Mas se, para você, não é este o principal interesse, o principal desafio e você pergunta se é possível a um ente humano achar Deus, a Verdade, o Amor, etc. - então você não é livre e, nesse estado, como pode achar alguma coisa? Como pode explorar, viajar, com toda essa carga, todo esse medo que acumulou através de sucessivas gerações? É este o único problema: É possível aos entes humanos serem realmente livres?
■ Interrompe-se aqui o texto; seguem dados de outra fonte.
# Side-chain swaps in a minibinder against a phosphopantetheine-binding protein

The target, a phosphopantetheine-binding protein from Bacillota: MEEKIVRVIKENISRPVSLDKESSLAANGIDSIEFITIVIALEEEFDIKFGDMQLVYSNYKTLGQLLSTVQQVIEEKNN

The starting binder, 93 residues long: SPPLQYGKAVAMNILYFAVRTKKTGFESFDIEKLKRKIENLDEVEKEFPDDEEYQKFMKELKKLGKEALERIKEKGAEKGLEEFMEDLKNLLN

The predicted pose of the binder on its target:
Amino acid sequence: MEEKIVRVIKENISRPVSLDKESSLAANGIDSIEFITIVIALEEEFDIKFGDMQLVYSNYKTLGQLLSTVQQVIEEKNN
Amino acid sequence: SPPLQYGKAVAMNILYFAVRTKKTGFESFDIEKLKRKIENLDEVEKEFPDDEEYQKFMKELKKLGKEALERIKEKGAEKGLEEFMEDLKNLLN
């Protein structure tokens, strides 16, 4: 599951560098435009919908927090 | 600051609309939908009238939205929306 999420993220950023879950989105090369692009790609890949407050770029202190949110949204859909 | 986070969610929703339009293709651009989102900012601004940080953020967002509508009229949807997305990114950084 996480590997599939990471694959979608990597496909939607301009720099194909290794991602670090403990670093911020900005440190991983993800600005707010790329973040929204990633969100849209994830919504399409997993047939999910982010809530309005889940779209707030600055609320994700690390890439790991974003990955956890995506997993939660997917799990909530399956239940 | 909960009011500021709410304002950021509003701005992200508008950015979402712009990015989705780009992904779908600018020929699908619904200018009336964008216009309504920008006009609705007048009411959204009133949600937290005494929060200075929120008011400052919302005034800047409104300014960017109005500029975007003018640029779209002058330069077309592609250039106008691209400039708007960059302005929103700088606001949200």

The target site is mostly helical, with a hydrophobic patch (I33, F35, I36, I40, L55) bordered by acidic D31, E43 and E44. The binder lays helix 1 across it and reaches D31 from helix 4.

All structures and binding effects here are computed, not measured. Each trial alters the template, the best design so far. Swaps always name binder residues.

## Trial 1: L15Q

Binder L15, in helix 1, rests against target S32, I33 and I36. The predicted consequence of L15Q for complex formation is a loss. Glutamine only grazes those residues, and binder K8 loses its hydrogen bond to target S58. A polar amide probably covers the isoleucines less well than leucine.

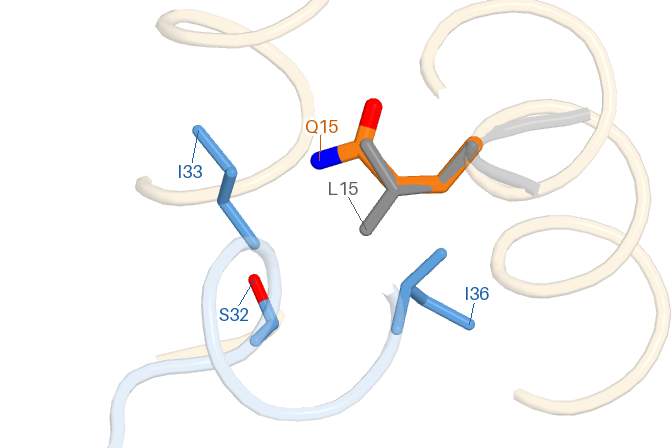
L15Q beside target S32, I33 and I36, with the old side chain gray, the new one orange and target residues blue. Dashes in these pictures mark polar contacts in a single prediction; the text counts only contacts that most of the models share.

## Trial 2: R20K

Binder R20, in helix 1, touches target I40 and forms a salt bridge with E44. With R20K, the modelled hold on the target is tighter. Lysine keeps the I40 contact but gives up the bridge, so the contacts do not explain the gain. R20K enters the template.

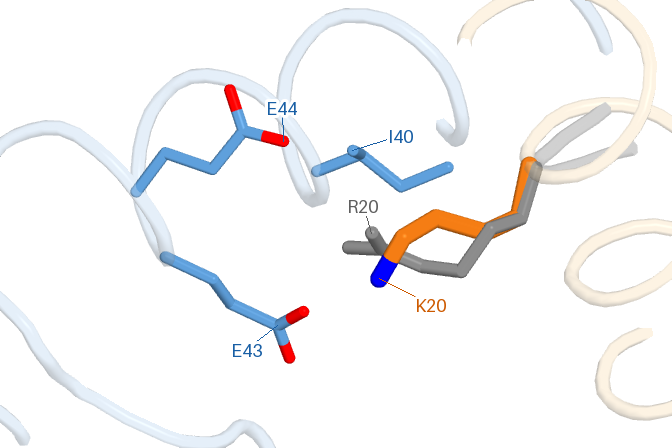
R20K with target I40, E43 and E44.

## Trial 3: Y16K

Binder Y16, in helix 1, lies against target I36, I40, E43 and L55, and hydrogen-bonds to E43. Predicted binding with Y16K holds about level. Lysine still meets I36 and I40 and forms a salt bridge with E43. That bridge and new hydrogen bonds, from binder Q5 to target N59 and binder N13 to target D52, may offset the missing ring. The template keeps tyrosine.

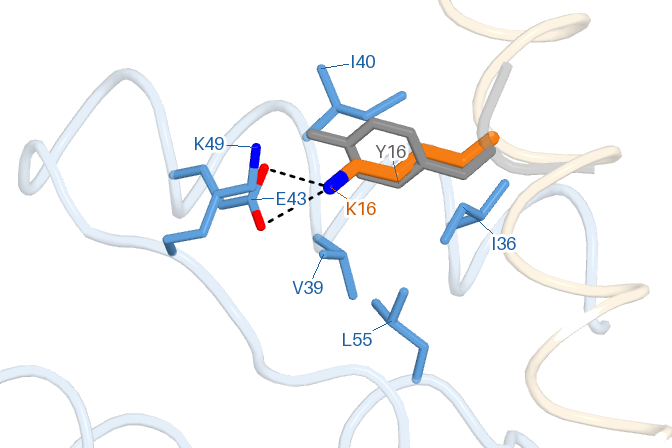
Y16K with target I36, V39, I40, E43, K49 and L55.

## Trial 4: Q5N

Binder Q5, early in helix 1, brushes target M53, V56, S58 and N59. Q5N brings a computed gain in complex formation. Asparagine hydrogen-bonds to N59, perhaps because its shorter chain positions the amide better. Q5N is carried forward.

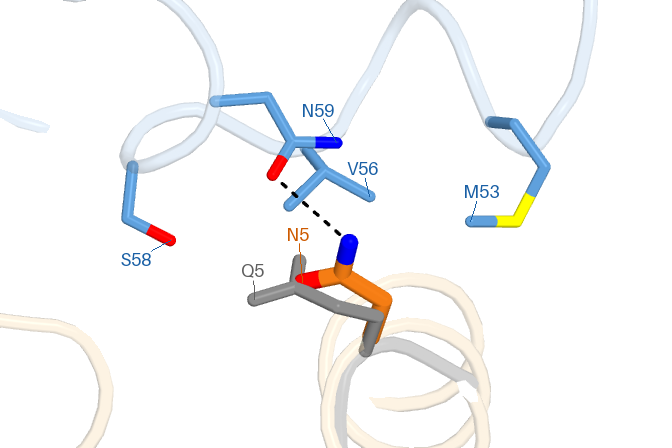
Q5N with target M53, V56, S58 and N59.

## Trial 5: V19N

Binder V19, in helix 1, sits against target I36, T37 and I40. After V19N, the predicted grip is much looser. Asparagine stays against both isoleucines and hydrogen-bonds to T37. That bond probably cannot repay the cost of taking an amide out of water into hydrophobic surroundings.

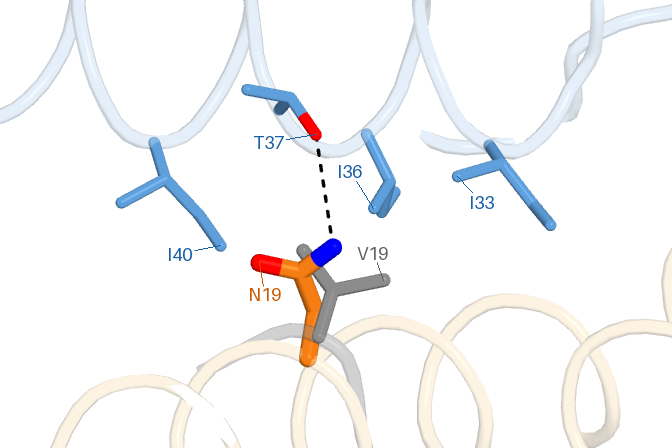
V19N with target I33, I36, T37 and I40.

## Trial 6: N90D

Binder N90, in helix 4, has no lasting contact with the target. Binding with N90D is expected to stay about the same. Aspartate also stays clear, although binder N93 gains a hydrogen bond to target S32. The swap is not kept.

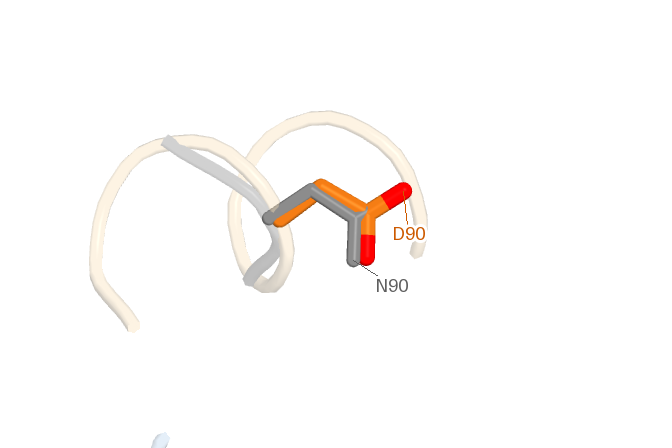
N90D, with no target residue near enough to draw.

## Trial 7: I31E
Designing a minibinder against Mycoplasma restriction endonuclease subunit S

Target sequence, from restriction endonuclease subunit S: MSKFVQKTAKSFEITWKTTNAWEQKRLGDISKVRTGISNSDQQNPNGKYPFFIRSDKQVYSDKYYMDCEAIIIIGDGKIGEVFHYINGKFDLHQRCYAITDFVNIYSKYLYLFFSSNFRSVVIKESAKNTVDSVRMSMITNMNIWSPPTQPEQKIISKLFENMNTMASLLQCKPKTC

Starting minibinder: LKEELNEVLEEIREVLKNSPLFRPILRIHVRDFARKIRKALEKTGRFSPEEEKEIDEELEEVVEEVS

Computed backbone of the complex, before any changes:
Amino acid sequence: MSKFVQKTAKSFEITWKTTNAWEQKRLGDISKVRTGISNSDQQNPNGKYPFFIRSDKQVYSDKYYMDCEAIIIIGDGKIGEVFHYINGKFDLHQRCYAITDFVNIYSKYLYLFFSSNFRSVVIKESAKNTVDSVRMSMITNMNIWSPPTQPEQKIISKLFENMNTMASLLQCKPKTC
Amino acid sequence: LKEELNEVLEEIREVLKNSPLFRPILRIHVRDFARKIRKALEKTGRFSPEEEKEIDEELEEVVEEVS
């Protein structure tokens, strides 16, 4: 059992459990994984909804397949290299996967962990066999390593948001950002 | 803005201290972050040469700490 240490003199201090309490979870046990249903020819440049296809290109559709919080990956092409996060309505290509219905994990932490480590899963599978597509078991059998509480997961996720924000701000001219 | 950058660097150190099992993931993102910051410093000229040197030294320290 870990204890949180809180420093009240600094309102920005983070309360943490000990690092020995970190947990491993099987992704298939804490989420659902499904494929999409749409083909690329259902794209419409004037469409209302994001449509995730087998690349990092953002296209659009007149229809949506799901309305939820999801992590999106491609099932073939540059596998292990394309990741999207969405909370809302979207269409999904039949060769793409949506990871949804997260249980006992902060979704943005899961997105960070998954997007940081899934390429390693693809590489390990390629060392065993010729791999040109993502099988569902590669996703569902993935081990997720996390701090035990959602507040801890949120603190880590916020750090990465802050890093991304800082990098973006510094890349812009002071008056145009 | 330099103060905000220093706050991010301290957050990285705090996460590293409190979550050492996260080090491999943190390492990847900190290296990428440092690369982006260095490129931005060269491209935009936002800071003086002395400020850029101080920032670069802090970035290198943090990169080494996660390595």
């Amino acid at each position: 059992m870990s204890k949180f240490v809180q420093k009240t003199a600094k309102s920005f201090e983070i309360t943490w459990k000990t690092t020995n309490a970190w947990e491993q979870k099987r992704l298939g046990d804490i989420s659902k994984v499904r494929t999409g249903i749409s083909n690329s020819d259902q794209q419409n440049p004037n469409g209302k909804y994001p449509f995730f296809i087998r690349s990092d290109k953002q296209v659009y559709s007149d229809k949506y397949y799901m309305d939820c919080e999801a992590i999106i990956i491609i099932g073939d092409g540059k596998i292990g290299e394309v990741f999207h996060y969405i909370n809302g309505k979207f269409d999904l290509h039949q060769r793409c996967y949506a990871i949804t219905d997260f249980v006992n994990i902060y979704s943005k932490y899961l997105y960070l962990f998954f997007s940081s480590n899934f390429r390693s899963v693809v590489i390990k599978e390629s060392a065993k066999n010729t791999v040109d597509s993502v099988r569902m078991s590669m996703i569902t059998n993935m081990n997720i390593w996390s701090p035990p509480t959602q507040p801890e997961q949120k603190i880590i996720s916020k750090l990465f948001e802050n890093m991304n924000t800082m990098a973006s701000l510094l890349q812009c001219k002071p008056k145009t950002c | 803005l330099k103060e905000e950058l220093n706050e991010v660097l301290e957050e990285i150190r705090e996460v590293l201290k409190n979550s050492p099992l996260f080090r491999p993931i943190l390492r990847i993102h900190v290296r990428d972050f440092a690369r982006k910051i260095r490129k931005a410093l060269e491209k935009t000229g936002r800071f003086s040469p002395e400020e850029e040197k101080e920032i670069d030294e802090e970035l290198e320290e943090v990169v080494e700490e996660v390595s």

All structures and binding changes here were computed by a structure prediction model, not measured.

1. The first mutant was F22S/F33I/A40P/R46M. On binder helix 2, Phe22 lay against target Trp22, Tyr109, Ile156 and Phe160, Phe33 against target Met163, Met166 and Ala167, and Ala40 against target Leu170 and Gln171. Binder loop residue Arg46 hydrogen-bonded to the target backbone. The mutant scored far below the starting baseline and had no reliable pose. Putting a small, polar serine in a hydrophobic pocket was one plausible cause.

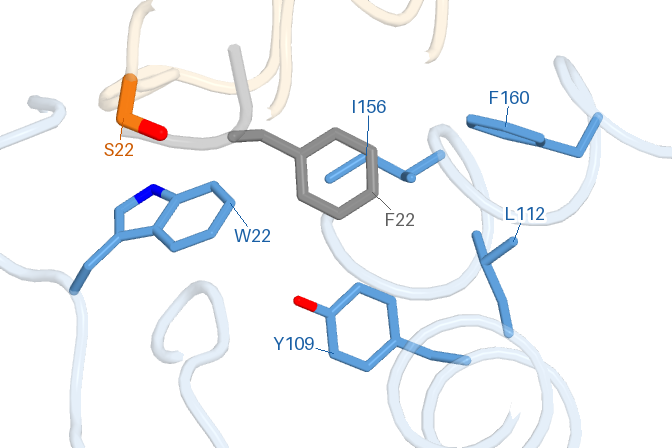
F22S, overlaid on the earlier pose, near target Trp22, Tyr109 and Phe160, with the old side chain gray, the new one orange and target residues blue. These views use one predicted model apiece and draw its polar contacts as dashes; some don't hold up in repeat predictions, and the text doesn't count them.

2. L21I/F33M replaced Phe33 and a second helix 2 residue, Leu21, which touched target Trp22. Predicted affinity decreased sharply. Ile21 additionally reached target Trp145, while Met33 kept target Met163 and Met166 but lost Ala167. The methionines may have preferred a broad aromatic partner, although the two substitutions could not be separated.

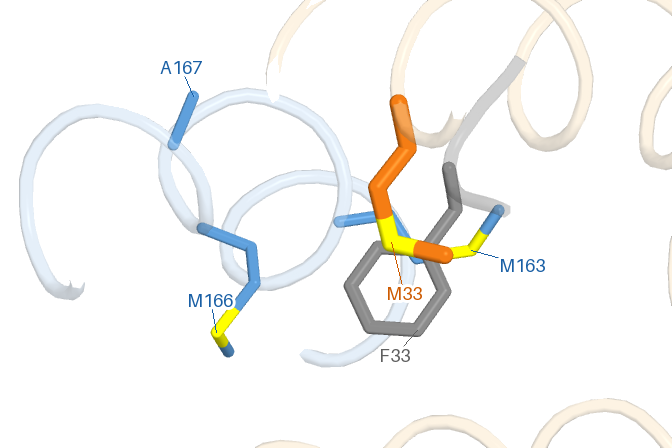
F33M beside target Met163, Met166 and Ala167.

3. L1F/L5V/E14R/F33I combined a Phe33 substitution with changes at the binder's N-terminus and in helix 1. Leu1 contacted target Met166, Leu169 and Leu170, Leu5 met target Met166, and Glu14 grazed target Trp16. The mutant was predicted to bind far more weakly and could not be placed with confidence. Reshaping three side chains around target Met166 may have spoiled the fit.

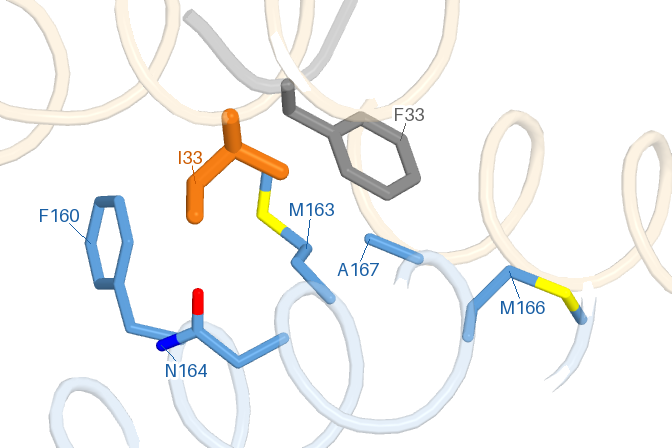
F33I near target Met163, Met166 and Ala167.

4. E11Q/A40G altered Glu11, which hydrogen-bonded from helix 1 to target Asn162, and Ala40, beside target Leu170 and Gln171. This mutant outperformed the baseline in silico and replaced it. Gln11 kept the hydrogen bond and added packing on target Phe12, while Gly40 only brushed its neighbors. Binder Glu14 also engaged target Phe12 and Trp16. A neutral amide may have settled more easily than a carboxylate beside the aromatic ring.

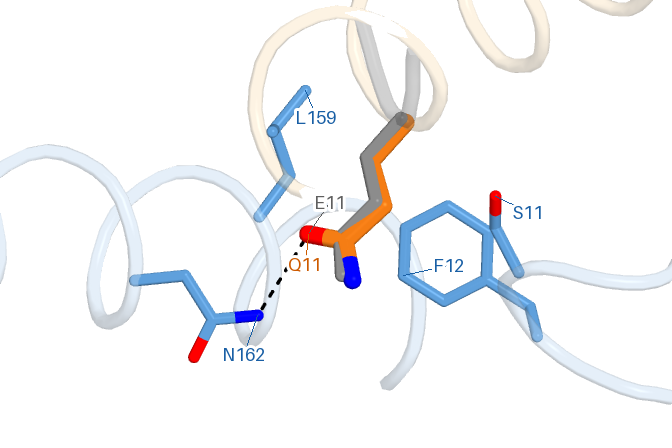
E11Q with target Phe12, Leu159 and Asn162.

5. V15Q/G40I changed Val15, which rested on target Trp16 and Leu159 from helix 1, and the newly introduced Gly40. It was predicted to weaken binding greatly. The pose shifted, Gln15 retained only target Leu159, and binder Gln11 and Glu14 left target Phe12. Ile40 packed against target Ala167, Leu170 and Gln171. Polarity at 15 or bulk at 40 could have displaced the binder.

[...]A questão é esta: se é possível a um ente humano, a um indivíduo que vive neste mundo, numa sociedade tão complexa, tendo de trabalhar, manter casa, filhos, etc., tendo relações íntimas - ser livre. É possível viverem um homem e uma mulher numa relação em que exista liberdade completa, não haja domínio, nem ciúme, nem obediência - por conseguinte, numa relação em que haja amor? É possível? Como se pode ver alguma coisa claramente - as árvores e as estrelas, o mundo e a sociedade que o homem criou e que é você mesmo - se não há liberdade? Se, abeirando-se desta questão, você a olha com uma ideia, uma ideologia, com medo, com esperança, com ansiedade, "sentimentos de culpa" e as respectivas agonias - é óbvio que não pode ver claramente.
Se você vê tão claramente como o orador a importância de um indivíduo ser completamente livre - livre do medo, do ciúme, da ansiedade; livre do medo da morte e do medo de não ser amado do medo da solidão e do medo de não conseguir livre de todos os temores - se é este, podemos então partir daí. A libertação total é o único problema da existência humana, pois o homem vem buscando a liberdade desde o começo dos tempos, embora dizendo "só há liberdade no céu, e não na Terra". Cada grupo, cada comunidade tem uma diferente ideologia acerca da liberdade. Rejeitando e lançando para o lado todas as ideologias, perguntamos se, vivendo agora neste mundo, temos possibilidade de ser livres. Se você e eu percebemos ser este o único desafio de nossa vida, podemos então começar a descobrir por nós mesmos de que maneira irmos ao seu encontro, olhá-lo, entrar em contato com ele. Podemos começar deste ponto?